Even as LPG prices rose for the second time this month, taking domestic LPG cylinder prices across the country over the Rs 1,000 mark, it has come to the fore that the Modi government had to halt the privatization bid of State-owned Bharat Petroleum Corporation Limited (BPCL) due to an unstable fuel market and complex tax regime.

The government’s stake in BPCL is worth around Rs 50,000 crore.

A trade union leader who is in the know of the development told NH that two bidders – Apollo Global Management and I Squared Capital Advisors – have backed out from the ambitious privatization plan as they found “the bid not worthy enough to fight for”.

The trade unionists termed the backing out of the two bidders, eventually forcing the government to halt the disinvestment plan, as a “blessing in disguise”.

“Modi govt’s inability to stabilize the domestic fuel market and an irrational, complex tax regime was responsible for the deal reaching a dead end before it could take off,” said the trade unionist.

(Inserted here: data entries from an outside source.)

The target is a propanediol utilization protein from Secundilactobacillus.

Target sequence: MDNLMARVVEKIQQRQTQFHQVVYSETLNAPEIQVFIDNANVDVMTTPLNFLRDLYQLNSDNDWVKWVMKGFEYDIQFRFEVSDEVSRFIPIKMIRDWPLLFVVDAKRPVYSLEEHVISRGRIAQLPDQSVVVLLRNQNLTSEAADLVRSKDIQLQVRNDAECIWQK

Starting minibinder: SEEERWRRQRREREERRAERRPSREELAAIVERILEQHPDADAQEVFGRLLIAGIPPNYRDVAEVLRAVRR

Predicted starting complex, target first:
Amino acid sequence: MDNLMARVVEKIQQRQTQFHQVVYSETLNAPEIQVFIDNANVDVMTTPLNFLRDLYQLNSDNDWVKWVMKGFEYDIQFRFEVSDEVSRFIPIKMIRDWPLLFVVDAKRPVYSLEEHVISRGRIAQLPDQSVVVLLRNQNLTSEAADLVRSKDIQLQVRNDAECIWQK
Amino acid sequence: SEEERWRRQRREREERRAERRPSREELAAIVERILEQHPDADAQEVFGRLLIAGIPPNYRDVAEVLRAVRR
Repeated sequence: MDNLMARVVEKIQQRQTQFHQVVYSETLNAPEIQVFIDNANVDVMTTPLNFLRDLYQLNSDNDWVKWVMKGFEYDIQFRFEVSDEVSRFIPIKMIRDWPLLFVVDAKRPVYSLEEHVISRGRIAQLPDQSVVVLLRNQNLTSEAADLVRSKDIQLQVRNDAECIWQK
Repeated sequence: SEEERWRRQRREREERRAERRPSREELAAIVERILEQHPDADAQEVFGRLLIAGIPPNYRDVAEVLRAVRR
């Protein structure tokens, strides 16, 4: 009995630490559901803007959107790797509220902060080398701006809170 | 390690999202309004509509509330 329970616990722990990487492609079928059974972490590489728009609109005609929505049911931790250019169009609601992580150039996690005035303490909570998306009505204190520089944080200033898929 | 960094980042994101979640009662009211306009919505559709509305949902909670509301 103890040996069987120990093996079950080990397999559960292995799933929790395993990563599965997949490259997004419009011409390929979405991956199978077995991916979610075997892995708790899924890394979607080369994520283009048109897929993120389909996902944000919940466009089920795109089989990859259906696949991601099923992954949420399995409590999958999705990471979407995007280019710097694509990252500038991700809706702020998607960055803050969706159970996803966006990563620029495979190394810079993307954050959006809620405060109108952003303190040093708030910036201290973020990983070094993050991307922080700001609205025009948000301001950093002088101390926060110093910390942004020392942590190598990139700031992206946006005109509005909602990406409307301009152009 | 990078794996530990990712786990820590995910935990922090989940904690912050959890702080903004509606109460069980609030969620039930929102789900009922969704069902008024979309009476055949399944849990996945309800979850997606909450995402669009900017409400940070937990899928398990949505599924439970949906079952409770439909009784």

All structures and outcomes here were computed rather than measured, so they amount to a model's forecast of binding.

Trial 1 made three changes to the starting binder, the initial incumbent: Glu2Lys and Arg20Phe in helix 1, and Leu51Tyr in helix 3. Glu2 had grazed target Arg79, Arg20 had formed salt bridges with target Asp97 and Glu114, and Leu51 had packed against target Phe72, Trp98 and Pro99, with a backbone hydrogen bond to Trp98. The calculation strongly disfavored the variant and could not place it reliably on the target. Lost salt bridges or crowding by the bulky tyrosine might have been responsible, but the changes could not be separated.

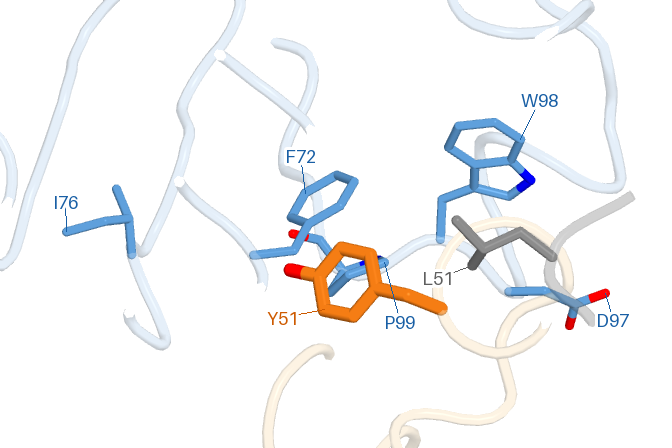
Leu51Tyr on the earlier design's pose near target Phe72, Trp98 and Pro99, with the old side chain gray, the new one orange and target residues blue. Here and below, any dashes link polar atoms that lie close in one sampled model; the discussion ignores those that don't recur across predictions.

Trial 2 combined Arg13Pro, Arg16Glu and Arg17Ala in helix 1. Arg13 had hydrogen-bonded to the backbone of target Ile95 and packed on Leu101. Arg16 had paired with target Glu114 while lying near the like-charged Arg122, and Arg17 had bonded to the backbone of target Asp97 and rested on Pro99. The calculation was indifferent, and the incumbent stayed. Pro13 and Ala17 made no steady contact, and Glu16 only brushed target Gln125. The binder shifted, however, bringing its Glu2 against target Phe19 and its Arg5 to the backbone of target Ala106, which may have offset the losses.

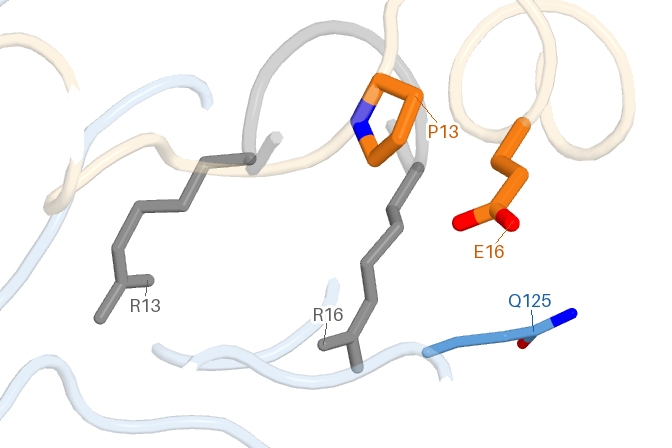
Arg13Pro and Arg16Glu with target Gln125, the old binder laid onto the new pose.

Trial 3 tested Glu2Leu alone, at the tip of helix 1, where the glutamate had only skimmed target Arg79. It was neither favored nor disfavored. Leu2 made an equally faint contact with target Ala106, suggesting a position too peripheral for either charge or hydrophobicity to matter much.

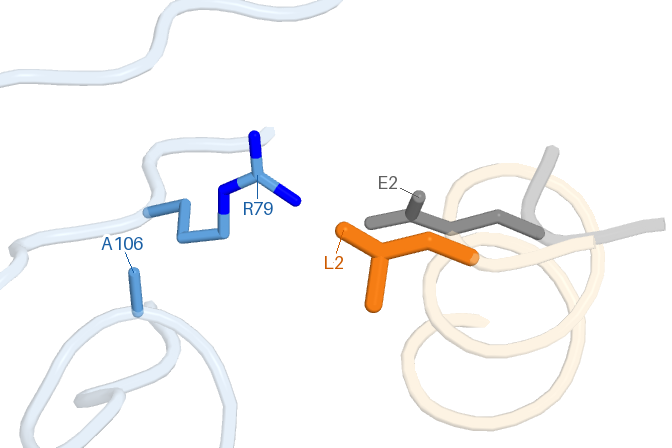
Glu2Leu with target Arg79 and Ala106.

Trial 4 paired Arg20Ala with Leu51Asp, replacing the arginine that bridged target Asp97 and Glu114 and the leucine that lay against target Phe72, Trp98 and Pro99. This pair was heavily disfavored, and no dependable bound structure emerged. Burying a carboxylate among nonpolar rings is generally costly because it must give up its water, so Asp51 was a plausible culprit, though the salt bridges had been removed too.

After the two bidders chose to back out, Anil Agarwal-led Vedanta group remained the only bidder in the fray, following which the Modi government decided to halt the privatization plan.

The government did not want to proceed with a single bidder, news agency PTI reported.

The State-owned refiner Bharat Petroleum Corporation Limiter (BPCL) is one of the most successful PSUs in India, known as Navratna companies.

The plan to sell the government’s holding in BPCL was envisioned in 2019 wherein the government hoped to raise US $ 8-10 million by selling its 53 percent holding in the PSU.

A year after, in 2020, the government floated a bid, hoping that major players such as Russia’s Rosneft and Saudi Arabia’s Aramco might be taking interest in BPCL privatization plan, but due to low prices and weak demand, the big players stayed out of the bidding.


The Congress had at the time slammed the government, saying that “this government is going to sell India totally.”

It is worth recalling here that the government had to postpone the disinvestment in BPCL twice.

Interestingly, the Modi government has barred PSUs from bidding for BPCL and expects private sector Indian players and global MNCs to bid for its stake.